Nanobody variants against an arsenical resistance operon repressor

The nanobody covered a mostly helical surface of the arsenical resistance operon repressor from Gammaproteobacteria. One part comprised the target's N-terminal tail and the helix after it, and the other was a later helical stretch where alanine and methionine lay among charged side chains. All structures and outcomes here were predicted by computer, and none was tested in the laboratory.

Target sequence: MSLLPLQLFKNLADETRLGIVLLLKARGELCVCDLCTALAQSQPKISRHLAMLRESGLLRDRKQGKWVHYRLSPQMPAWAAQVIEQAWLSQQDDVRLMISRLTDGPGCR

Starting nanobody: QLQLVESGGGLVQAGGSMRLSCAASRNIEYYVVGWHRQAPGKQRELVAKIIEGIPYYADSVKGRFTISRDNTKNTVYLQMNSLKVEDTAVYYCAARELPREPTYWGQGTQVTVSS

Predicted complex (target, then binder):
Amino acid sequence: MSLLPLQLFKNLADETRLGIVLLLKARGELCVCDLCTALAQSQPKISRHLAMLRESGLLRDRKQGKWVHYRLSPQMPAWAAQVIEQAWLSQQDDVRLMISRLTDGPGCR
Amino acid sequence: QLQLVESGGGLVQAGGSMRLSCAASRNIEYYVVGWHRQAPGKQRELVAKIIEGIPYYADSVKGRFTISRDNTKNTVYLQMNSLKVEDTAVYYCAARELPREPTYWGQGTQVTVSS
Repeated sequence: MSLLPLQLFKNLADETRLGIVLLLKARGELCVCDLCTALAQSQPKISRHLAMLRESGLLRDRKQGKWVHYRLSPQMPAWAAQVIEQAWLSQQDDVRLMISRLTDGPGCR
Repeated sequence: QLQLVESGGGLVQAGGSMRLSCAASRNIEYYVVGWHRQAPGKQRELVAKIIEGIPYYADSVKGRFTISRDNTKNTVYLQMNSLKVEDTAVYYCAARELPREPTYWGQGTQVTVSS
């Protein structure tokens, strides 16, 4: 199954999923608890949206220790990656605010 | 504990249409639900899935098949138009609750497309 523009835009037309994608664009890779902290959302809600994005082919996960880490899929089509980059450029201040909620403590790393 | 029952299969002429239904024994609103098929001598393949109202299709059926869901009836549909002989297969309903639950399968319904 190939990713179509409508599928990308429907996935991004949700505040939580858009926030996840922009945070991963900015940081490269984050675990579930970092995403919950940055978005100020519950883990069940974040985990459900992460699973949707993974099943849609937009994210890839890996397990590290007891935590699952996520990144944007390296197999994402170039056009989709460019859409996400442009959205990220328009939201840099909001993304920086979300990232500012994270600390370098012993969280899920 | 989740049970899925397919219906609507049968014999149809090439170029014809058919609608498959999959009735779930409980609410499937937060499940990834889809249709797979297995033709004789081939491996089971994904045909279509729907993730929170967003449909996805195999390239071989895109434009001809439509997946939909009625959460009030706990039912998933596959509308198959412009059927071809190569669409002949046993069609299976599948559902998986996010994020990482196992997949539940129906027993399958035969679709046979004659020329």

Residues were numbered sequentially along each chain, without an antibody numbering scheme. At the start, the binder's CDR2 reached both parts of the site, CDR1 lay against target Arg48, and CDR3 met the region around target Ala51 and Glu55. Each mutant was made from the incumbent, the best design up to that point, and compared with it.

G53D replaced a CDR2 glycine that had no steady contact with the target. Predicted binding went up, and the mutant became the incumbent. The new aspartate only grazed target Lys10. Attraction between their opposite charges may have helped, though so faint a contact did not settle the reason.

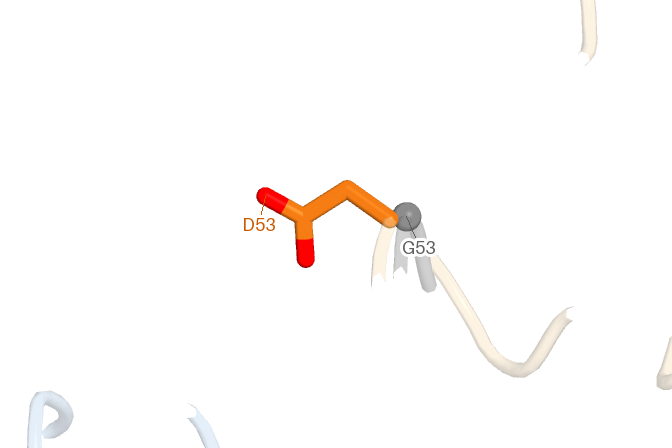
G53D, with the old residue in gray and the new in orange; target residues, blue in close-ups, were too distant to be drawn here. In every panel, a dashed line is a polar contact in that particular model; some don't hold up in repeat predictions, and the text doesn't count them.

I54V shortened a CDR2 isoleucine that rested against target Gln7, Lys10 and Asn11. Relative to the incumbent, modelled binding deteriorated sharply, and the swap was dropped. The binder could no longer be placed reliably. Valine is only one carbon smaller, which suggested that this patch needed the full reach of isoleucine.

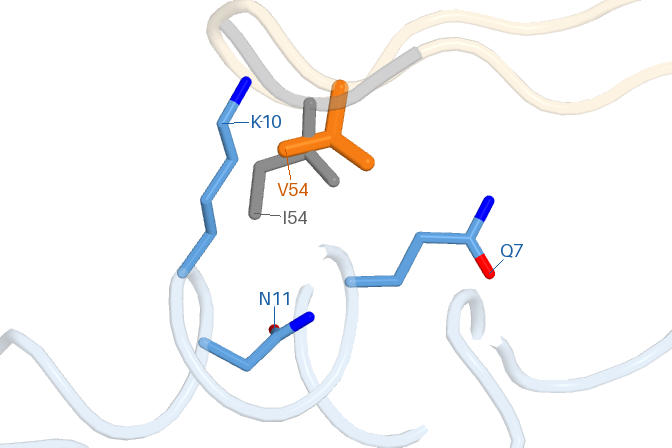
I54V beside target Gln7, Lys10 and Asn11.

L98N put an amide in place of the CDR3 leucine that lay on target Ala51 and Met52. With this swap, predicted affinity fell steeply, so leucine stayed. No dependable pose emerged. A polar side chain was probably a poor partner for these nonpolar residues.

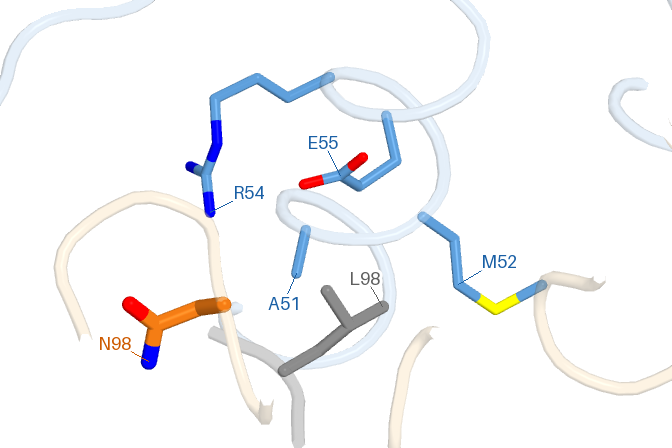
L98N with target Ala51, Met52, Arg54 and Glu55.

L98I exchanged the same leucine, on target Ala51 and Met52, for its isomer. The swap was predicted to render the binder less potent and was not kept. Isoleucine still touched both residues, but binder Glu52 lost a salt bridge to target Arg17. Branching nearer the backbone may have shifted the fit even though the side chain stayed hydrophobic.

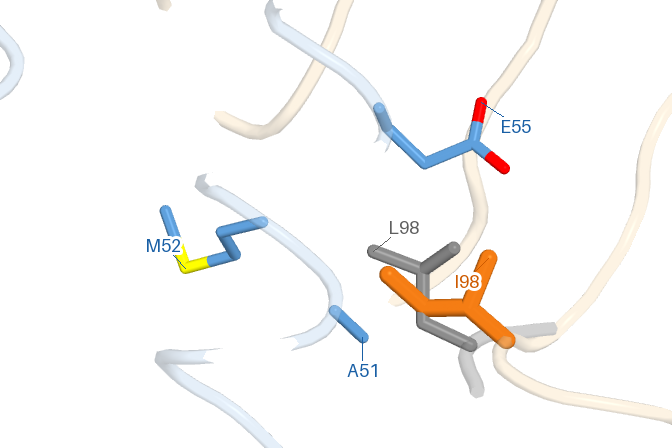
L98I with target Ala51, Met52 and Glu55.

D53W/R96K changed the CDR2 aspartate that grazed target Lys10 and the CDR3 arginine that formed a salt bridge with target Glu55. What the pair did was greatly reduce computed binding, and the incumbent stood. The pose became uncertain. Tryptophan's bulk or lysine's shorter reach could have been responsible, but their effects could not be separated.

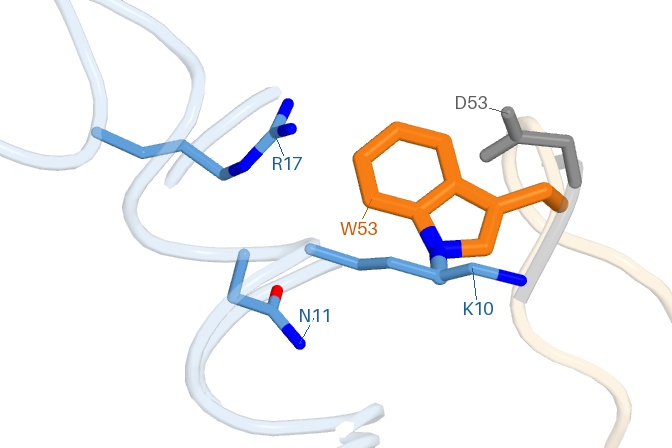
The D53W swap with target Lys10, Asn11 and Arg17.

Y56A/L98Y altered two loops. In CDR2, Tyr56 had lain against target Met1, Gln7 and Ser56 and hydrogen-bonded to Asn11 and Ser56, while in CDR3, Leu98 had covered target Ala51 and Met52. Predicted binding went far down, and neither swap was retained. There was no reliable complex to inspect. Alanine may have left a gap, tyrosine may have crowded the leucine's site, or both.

Task objective
Copy only the lines running from the one that holds "L98N with target" through the last line of the data, and include both of those lines. Do not copy any pictures.

Response to the exercise
L98N with target Ala51, Met52, Arg54 and Glu55.

L98I exchanged the same leucine, on target Ala51 and Met52, for its isomer. The swap was predicted to render the binder less potent and was not kept. Isoleucine still touched both residues, but binder Glu52 lost a salt bridge to target Arg17. Branching nearer the backbone may have shifted the fit even though the side chain stayed hydrophobic.

L98I with target Ala51, Met52 and Glu55.

D53W/R96K changed the CDR2 aspartate that grazed target Lys10 and the CDR3 arginine that formed a salt bridge with target Glu55. What the pair did was greatly reduce computed binding, and the incumbent stood. The pose became uncertain. Tryptophan's bulk or lysine's shorter reach could have been responsible, but their effects could not be separated.

The D53W swap with target Lys10, Asn11 and Arg17.

Y56A/L98Y altered two loops. In CDR2, Tyr56 had lain against target Met1, Gln7 and Ser56 and hydrogen-bonded to Asn11 and Ser56, while in CDR3, Leu98 had covered target Ala51 and Met52. Predicted binding went far down, and neither swap was retained. There was no reliable complex to inspect. Alanine may have left a gap, tyrosine may have crowded the leucine's site, or both.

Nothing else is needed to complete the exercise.